Turkey’s attempt to create an alternative political leadership marks a shift in its attitude towards the Assad regime, with which it had forged increasingly close diplomatic, military and commercial relations over the last ten years. Prime Minister Recep Tayyip Erdogan described Syria’s brutal crackdown as “savagery”, although he stopped short of calling for Assad’s ouster.
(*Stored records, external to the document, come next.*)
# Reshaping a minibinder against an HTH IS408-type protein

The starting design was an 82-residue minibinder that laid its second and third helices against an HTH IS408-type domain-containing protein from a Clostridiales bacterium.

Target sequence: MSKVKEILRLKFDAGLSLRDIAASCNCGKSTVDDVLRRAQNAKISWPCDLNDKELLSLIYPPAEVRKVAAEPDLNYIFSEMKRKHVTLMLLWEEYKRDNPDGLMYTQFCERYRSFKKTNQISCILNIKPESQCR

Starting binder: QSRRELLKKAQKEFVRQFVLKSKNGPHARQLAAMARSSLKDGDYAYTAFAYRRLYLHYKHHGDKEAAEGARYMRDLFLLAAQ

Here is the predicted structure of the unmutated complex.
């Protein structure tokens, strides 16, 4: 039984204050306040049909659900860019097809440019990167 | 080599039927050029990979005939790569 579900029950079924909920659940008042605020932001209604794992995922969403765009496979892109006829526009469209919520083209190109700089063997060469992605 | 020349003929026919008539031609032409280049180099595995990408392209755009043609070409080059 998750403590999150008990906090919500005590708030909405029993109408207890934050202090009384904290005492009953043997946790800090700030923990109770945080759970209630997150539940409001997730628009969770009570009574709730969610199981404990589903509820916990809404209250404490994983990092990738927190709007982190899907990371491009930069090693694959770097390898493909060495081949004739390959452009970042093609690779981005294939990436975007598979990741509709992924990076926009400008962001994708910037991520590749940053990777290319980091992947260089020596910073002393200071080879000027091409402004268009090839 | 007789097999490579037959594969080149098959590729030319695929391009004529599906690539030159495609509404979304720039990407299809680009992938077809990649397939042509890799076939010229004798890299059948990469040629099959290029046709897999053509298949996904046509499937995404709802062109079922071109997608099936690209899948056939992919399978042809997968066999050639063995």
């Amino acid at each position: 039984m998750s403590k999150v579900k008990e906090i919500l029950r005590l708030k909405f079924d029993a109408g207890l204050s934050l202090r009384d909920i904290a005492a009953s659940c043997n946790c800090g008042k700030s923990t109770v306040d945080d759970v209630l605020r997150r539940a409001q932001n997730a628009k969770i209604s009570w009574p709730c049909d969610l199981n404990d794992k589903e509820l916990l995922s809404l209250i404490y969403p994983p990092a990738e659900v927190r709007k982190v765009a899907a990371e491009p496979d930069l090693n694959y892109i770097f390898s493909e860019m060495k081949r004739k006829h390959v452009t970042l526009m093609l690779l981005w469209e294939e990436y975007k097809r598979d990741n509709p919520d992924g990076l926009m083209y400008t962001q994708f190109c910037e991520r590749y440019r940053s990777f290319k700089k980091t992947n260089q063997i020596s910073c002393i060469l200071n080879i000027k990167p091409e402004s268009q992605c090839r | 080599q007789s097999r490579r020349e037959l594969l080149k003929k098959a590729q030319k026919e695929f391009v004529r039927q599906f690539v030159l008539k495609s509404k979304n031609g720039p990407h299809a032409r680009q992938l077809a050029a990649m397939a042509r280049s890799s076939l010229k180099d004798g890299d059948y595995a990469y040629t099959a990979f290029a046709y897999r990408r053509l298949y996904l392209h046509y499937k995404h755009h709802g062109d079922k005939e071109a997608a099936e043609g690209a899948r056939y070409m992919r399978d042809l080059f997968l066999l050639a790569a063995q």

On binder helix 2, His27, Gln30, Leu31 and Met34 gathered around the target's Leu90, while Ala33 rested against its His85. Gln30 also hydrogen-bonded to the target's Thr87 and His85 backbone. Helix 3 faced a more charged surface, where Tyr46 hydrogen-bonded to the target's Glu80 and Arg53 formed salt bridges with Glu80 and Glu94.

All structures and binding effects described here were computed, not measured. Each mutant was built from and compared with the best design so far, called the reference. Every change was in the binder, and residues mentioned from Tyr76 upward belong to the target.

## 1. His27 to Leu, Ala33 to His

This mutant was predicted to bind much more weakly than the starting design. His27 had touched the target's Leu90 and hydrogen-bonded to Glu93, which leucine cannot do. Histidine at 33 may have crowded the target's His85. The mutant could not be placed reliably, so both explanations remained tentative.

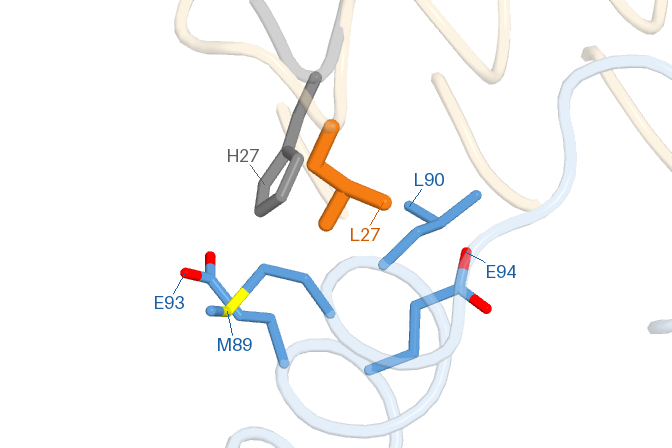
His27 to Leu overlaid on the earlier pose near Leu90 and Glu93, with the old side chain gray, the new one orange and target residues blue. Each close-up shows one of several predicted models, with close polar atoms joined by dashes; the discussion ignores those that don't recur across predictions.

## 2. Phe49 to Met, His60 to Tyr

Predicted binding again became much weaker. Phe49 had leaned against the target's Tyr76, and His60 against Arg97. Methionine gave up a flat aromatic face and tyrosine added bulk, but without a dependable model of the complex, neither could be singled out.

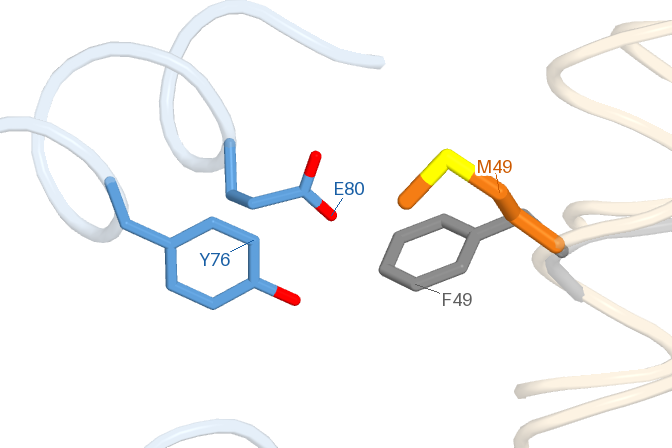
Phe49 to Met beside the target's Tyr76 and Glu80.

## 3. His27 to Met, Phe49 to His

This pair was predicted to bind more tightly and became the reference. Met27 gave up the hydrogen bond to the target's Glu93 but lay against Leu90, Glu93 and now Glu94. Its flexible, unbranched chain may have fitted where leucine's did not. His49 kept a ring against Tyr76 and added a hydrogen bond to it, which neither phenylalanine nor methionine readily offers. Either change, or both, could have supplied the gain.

Turkey is presently hosting about 12,000 Syrians who have fled their homes in northern towns and villages.

Ankara fears that a descent into civil war would lead tens thousands of Syrians to flee across the border, while any unrest in Syria’s predominantly Kurdish northeast towns, devastated by the four-year-long drought, could spill over into Turkey, which has a much larger Kurdish minority.

The impact on Turkey could yet be used as a pretext for the NATO powers to mount a military offensive against Syria, and there have been reports that Turkey has been preparing for just such a possibility. According to the Lebanese news website Nowlebanon.com, As-Seyassah daily quoted an unnamed British official as saying that “Turkey informed Britain, France, Italy, Germany and the North Atlantic Treaty Organization (NATO) leadership of the possibility that it would launch an offensive in … Aleppo, Homs, Hama and Latakia.”

Tehran, which has close relations with Damascus and Hezbollah in Lebanon, warned Turkey that if it were to be used as a platform for NATO action against Syria, Iran would bomb US and NATO bases in Turkey.

In contrast to Turkey, which has supported the Syrian opposition, Iran has reaffirmed its backing for the Assad regime and warned Ankara, with whom relations have become closer, to change course.

Iranian Vice President Mohammad Reza Rahimi said, “Iran and Syria are two inseparable countries and allies, and Iran will stand by its friend and Muslim [neighbouring] country, Syria, under all circumstances.” He dismissed the current unrest in Syria as “guided by arrogant powers and the meddling of enemies.”

Iran recently mounted an incursion into Iraq in pursuit of a Kurdish armed group known as PJAK (Party for a Free Life in Kurdistan), in part a warning to Turkey of Iran’s crucial role in maintaining stability among Turkey’s restive Kurdish population.

Iran has also signed an agreement with Iraq and Syria for a $10 billion pipeline to carry Iranian gas to the Mediterranean via Syria.